Pelo entendimento do colegiado, a empresa deverá ressarcir a cliente pelos danos materiais e pagar indenização por danos morais no valor de R$ 10 mil. O caso teve origem em uma reserva feita em janeiro de 2023 por meio da plataforma Booking.com, quando a mulher contratou diárias na chamada Bosque de Geribá Pousada, anunciada como localizada em Búzios.
De acordo com o processo, após iniciar a reserva no site, a cliente recebeu contato de uma suposta funcionária da pousada, que direcionou a conversa para um aplicativo de mensagens. Confiando na autenticidade do anúncio exibido na plataforma, ela realizou o pagamento antecipado de R$ 1.103,92, valor correspondente a 40% do custo total da hospedagem.
Ao chegar ao endereço informado, no entanto, a consumidora constatou que o imóvel estava desativado e que a pousada não funcionava no local. Sem suporte imediato da plataforma, ela precisou procurar abrigo em uma residência particular e registrou um boletim de ocorrência relatando o golpe.
Na defesa apresentada à Justiça, a empresa argumentou que não teria responsabilidade pelos fatos, alegando que a negociação e o pagamento foram realizados diretamente entre a cliente e a suposta acomodação. A plataforma sustentou ainda que atua apenas como intermediadora entre usuários e estabelecimentos anunciados, não podendo responder por eventuais fraudes praticadas por terceiros fora de seu sistema.
Em primeira instância, o argumento foi aceito, sob a justificativa de que a fraude teria ocorrido fora do ambiente da plataforma, já que a comunicação final e o pagamento foram realizados por aplicativo de mensagens. Diante disso, o pedido de indenização foi inicialmente negado.
A consumidora recorreu, e a 12ª Câmara Cível reformou a decisão. O relator do caso, o desembargador José Américo Martins da Costa, entendeu que houve falha na prestação do serviço ao permitir que um estabelecimento inexistente fosse anunciado na plataforma.

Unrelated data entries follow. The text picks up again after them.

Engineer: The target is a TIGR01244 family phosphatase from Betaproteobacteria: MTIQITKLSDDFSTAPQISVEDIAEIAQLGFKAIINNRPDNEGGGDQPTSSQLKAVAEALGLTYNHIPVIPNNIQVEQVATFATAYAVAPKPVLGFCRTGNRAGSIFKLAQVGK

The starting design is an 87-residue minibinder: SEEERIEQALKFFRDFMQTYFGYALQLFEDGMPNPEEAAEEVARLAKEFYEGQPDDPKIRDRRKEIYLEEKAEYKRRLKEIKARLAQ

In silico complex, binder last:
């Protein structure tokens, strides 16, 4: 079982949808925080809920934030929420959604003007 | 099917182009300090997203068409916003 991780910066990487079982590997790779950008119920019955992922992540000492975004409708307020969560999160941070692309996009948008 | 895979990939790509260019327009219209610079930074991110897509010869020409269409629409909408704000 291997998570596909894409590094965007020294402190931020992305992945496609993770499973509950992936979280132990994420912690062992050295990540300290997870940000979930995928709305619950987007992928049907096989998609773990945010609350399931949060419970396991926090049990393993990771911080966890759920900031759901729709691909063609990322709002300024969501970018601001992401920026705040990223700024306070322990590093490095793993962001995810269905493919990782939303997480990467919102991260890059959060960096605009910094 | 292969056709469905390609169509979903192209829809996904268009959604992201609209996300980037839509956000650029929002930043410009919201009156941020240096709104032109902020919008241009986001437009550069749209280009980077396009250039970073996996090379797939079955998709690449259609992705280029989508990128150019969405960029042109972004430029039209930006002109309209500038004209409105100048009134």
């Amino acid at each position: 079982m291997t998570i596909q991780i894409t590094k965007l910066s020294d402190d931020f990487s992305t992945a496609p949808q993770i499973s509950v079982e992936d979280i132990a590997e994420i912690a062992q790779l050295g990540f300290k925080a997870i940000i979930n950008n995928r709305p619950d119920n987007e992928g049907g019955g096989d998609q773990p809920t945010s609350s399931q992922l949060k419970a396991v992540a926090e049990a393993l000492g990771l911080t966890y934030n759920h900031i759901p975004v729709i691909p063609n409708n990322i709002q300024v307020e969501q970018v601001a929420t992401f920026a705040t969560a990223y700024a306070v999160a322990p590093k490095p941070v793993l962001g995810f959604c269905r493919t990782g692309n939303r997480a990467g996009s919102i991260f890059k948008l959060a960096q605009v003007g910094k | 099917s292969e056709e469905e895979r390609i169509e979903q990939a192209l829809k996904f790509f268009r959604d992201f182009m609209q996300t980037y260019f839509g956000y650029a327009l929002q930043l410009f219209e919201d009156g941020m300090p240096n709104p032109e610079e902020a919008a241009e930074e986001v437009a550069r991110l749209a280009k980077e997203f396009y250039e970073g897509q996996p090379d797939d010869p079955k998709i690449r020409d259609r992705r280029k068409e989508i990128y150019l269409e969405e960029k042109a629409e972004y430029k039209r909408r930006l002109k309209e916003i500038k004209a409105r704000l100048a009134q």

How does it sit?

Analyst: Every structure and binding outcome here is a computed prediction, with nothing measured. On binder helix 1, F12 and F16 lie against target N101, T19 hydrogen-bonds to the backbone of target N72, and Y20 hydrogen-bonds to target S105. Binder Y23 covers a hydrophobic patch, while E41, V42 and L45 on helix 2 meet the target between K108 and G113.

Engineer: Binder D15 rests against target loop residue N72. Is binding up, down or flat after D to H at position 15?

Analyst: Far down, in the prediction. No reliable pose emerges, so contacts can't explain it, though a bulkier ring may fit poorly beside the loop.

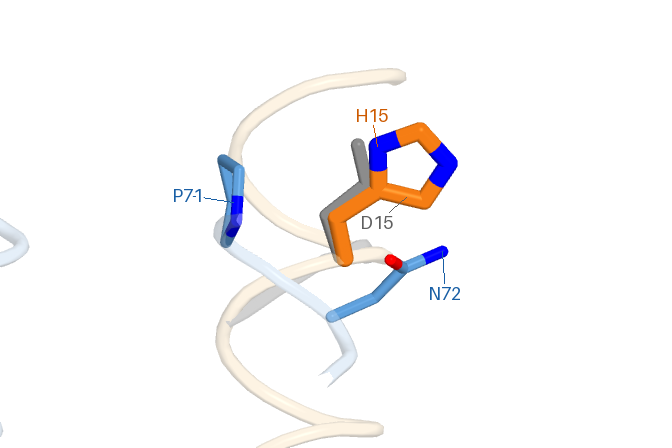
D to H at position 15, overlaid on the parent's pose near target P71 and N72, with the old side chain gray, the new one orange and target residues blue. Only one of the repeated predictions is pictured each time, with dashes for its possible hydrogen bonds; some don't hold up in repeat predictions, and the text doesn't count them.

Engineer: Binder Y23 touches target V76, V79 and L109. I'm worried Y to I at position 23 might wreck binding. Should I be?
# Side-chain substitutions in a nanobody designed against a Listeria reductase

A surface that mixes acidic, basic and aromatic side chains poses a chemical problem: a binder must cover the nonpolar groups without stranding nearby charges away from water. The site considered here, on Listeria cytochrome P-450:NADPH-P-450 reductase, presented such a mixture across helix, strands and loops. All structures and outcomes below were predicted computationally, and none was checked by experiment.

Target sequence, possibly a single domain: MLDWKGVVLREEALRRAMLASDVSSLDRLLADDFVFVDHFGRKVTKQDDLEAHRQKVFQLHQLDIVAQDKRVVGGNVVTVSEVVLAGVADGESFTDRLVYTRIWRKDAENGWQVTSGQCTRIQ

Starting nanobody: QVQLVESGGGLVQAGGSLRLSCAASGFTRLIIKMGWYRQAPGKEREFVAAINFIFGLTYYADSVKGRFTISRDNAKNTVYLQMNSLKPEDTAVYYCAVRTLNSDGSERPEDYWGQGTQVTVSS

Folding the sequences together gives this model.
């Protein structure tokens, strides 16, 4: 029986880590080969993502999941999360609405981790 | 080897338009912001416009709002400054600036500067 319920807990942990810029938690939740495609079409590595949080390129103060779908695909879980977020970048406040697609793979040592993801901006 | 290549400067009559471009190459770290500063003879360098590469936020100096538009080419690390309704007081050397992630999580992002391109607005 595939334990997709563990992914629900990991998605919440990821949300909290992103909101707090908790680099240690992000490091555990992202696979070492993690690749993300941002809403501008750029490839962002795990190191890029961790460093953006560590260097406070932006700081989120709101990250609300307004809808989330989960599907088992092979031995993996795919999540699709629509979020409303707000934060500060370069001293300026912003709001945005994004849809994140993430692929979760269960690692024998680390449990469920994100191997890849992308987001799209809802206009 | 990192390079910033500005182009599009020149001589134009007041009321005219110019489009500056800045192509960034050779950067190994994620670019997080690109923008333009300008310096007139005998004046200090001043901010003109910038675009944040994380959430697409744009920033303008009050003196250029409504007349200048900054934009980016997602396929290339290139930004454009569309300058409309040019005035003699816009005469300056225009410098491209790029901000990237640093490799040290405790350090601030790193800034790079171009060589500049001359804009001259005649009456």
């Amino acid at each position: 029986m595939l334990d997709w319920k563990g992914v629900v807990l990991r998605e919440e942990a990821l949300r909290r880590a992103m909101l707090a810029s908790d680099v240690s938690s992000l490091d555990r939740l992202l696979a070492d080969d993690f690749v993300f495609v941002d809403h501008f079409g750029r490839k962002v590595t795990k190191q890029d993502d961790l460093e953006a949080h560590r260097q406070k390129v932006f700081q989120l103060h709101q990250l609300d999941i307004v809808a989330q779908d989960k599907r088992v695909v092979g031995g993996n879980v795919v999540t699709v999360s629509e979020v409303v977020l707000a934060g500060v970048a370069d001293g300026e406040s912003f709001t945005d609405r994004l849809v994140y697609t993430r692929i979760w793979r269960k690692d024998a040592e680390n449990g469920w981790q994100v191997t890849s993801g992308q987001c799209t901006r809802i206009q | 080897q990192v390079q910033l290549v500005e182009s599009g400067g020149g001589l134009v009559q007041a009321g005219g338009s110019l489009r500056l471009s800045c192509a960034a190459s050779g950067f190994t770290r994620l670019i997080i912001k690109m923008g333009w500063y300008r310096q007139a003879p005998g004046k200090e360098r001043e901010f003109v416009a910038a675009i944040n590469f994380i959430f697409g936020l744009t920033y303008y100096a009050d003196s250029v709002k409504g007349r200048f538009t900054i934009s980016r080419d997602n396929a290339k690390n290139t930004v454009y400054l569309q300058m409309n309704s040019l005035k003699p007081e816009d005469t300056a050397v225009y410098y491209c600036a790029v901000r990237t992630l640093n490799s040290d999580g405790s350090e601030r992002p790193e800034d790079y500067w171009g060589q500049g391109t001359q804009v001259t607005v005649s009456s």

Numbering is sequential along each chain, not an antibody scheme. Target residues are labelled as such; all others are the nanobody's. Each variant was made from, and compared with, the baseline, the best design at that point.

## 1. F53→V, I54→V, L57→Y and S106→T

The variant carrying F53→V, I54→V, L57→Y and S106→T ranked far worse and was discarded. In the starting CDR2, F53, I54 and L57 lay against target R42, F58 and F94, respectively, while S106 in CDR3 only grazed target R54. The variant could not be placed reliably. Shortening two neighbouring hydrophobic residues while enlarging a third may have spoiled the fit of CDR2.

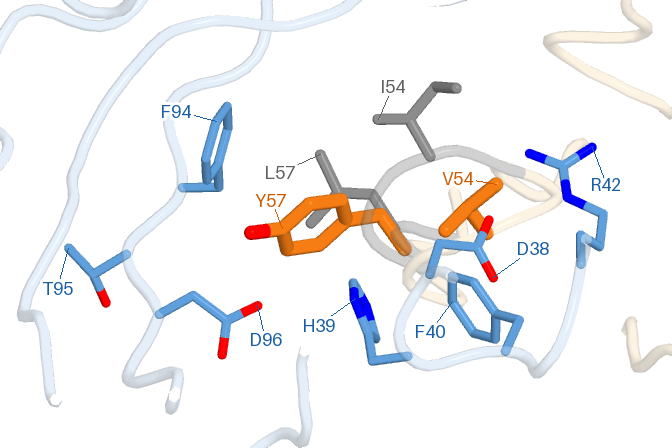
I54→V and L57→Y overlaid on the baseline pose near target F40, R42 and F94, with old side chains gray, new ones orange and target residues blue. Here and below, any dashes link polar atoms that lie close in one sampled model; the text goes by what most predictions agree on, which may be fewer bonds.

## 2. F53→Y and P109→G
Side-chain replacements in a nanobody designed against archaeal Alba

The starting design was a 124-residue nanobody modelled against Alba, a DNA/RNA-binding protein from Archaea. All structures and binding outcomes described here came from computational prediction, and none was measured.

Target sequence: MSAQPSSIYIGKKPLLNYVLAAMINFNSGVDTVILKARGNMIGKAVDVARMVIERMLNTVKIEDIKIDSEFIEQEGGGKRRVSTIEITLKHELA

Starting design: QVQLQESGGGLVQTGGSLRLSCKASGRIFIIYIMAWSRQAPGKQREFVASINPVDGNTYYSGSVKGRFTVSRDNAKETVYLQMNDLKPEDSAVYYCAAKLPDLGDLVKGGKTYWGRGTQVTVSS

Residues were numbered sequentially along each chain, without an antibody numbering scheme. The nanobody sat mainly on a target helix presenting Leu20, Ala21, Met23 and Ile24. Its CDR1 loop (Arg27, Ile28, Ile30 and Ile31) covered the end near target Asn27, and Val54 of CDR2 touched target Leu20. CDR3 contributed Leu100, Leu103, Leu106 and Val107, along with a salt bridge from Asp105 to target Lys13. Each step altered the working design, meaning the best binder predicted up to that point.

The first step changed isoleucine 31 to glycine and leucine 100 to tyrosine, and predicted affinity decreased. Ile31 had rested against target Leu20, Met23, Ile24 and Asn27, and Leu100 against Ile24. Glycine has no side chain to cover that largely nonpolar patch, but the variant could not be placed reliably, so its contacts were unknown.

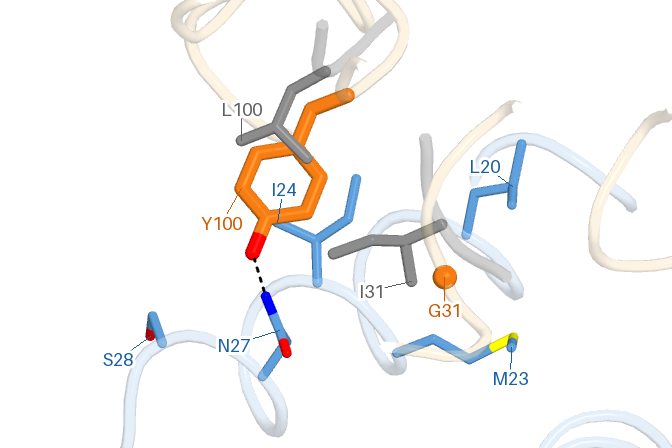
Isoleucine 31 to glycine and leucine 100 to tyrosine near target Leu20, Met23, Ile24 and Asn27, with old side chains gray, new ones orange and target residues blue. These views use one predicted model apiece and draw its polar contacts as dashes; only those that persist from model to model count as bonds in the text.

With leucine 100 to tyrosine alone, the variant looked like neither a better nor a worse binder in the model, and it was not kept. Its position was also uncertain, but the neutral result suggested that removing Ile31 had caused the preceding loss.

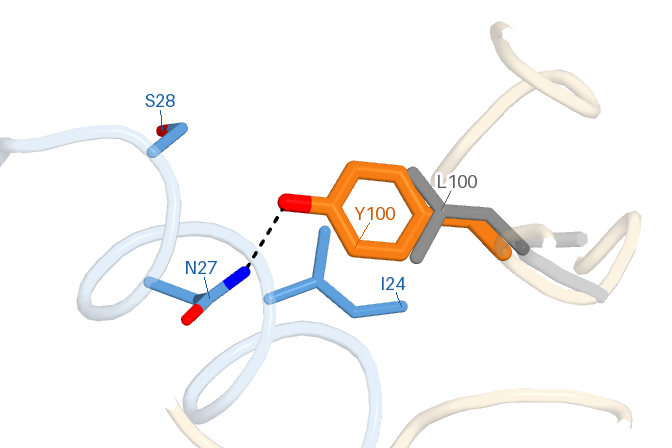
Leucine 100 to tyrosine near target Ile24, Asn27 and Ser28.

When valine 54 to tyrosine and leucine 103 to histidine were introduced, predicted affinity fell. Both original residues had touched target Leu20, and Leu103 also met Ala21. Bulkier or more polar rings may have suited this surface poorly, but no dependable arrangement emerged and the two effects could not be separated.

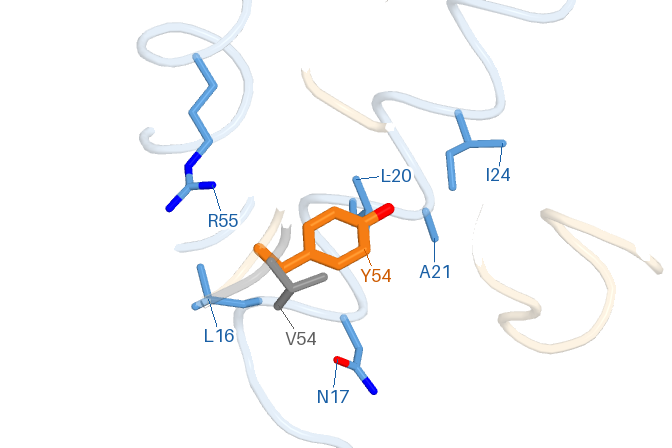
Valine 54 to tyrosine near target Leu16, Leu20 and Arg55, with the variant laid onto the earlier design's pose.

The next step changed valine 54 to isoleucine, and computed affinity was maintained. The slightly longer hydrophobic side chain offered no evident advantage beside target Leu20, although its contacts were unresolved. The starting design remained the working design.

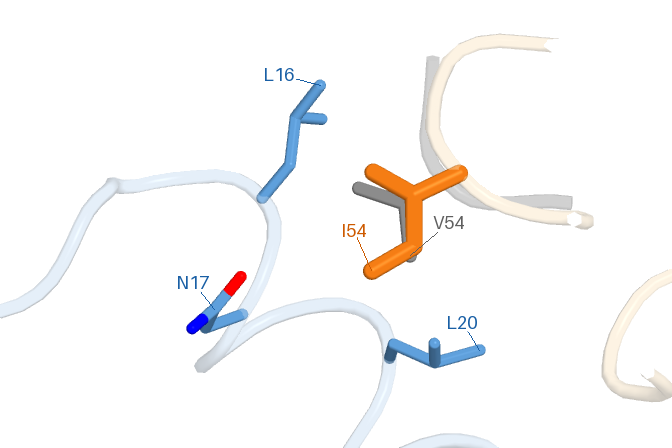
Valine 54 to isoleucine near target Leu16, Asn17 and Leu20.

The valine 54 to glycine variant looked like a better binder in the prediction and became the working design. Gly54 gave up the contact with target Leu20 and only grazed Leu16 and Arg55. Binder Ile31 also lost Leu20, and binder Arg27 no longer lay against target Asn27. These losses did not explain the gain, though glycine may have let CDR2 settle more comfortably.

“Ao permitir que estabelecimento inexistente fosse listado em sua plataforma, a apelada violou o dever de segurança e confiança que norteia as relações de consumo, incorrendo em conduta negligente. Ainda que as tratativas finais e a concretização do pagamento tenham ocorrido por WhatsApp, é incontroverso que o contato inicial se deu dentro do ambiente da plataforma da apelada, a qual, ao disponibilizar hospedagem inexistente, falhou em seu dever de cautela e segurança na relação de consumo.”
O magistrado também destacou a situação de vulnerabilidade enfrentada pela consumidora ao chegar ao destino da viagem e se deparar com o local abandonado.
“A apelante, ao chegar ao destino contratado, deparou-se com local abandonado, em evidente situação de desamparo e insegurança. Conforme narrado, permaneceu em via pública com suas bagagens, sem acolhimento adequado, o que lhe ocasionou transtornos muito além do mero aborrecimento cotidiano. A conduta da ré, ao permitir que hospedagem fictícia fosse ofertada em sua plataforma, frustrou de maneira significativa a legítima expectativa da consumidora, violando sua confiança e expondo-a a situação de vulnerabilidade incompatível com a boa-fé objetiva que deve nortear as relações de consumo.”
Com a decisão, a plataforma foi condenada ao pagamento de indenização por danos morais no valor de R$ 10 mil e também ao ressarcimento dos danos materiais, com a devolução dos R$ 1.103,92 pagos antecipadamente pela cliente.